About this task
Look through the listing and locate every line containing the word "Both"; copy those lines.

Given data
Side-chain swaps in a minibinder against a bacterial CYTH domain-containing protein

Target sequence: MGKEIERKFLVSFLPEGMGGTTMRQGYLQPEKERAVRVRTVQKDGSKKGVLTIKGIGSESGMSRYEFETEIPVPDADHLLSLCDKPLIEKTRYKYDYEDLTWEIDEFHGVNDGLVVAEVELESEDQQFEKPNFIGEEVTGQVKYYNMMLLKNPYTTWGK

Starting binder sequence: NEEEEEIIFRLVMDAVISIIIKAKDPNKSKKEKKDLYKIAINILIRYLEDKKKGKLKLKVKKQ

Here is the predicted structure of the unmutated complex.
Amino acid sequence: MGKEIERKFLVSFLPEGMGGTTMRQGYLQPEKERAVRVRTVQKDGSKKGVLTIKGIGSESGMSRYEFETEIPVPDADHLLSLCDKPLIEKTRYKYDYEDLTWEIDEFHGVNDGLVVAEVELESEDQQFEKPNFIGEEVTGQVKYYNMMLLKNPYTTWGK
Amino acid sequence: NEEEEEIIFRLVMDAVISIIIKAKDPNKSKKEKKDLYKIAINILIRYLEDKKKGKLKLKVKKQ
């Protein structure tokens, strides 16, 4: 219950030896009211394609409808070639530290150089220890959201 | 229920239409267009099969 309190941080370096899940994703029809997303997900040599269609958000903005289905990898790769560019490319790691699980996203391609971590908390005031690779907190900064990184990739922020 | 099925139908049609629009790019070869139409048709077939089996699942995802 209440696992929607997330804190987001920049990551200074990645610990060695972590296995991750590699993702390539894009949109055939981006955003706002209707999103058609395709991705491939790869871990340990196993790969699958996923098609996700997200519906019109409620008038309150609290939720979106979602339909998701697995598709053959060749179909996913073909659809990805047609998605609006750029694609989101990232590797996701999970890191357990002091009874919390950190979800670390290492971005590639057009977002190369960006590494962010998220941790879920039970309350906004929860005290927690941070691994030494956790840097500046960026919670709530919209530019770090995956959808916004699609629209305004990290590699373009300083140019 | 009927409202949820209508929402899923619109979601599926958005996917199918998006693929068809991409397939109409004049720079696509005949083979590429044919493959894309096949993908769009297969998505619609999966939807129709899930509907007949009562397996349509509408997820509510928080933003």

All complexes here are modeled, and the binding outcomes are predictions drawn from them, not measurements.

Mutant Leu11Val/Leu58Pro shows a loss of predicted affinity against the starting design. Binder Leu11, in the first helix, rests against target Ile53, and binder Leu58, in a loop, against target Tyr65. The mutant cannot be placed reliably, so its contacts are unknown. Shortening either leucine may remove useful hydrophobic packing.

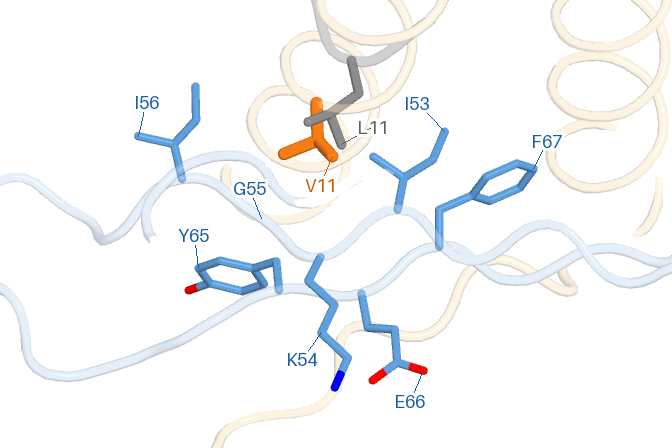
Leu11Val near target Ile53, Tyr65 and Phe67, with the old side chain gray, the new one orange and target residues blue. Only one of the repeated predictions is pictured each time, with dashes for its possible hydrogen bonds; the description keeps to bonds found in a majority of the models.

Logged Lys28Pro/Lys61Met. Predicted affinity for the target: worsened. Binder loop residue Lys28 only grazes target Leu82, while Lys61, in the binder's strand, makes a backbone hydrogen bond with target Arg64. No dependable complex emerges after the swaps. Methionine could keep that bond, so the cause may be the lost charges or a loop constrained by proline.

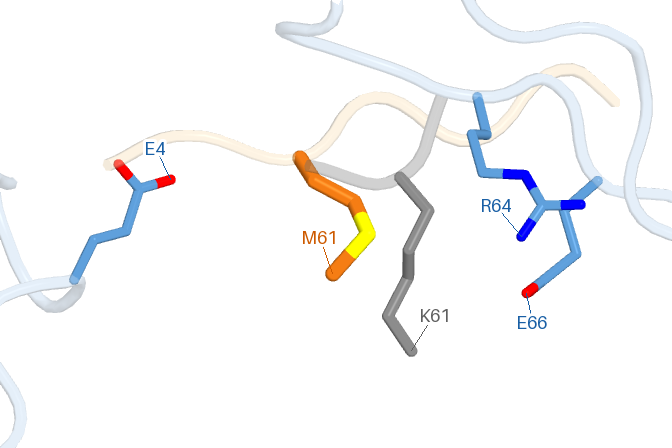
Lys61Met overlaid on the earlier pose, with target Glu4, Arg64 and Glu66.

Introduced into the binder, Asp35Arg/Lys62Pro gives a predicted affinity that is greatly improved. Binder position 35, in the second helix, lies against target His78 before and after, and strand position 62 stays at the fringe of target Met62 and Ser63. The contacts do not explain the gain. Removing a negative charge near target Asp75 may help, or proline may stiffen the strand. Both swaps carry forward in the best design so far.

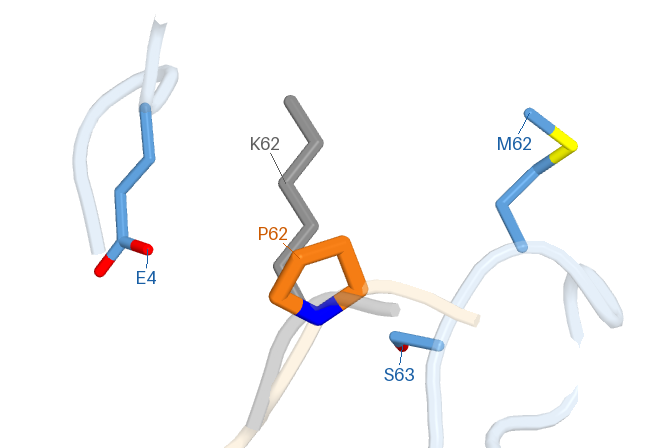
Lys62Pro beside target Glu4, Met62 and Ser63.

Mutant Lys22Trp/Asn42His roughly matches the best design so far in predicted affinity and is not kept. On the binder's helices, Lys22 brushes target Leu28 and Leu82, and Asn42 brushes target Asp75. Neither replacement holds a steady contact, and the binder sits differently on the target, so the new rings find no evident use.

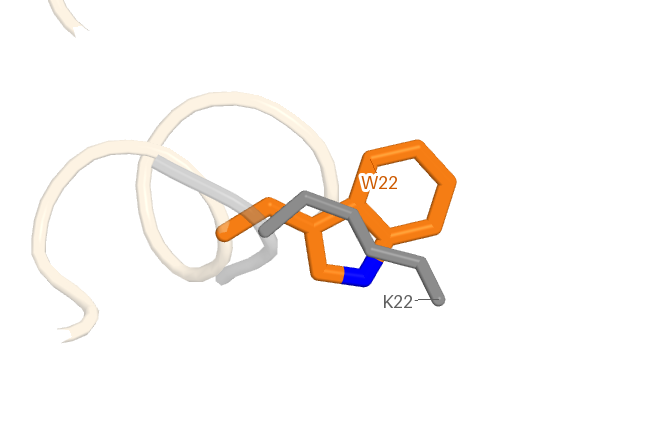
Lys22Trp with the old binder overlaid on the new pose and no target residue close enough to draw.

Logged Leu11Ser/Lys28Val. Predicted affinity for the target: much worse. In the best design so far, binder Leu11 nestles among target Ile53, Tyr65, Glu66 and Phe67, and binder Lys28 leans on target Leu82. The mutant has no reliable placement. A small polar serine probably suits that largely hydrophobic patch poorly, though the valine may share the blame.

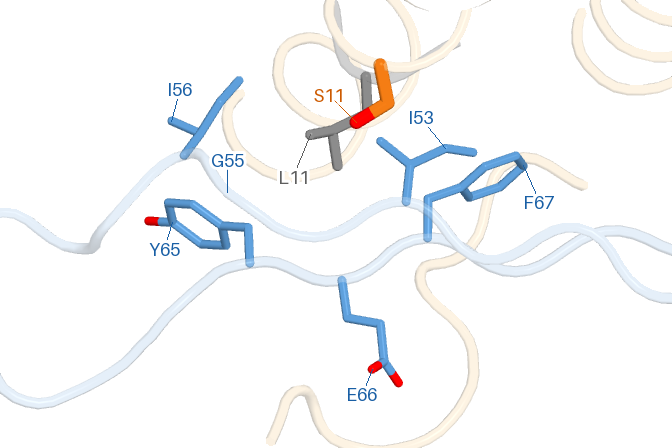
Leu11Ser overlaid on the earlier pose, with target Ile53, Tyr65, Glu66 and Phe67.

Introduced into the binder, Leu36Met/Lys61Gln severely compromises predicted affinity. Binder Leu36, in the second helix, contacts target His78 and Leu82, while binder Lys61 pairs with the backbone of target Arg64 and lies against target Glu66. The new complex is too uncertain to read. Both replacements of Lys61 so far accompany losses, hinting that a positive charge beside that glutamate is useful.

Solution below
Introduced into the binder, Asp35Arg/Lys62Pro gives a predicted affinity that is greatly improved. Binder position 35, in the second helix, lies against target His78 before and after, and strand position 62 stays at the fringe of target Met62 and Ser63. The contacts do not explain the gain. Removing a negative charge near target Asp75 may help, or proline may stiffen the strand. Both swaps carry forward in the best design so far.
Introduced into the binder, Leu36Met/Lys61Gln severely compromises predicted affinity. Binder Leu36, in the second helix, contacts target His78 and Leu82, while binder Lys61 pairs with the backbone of target Arg64 and lies against target Glu66. The new complex is too uncertain to read. Both replacements of Lys61 so far accompany losses, hinting that a positive charge beside that glutamate is useful.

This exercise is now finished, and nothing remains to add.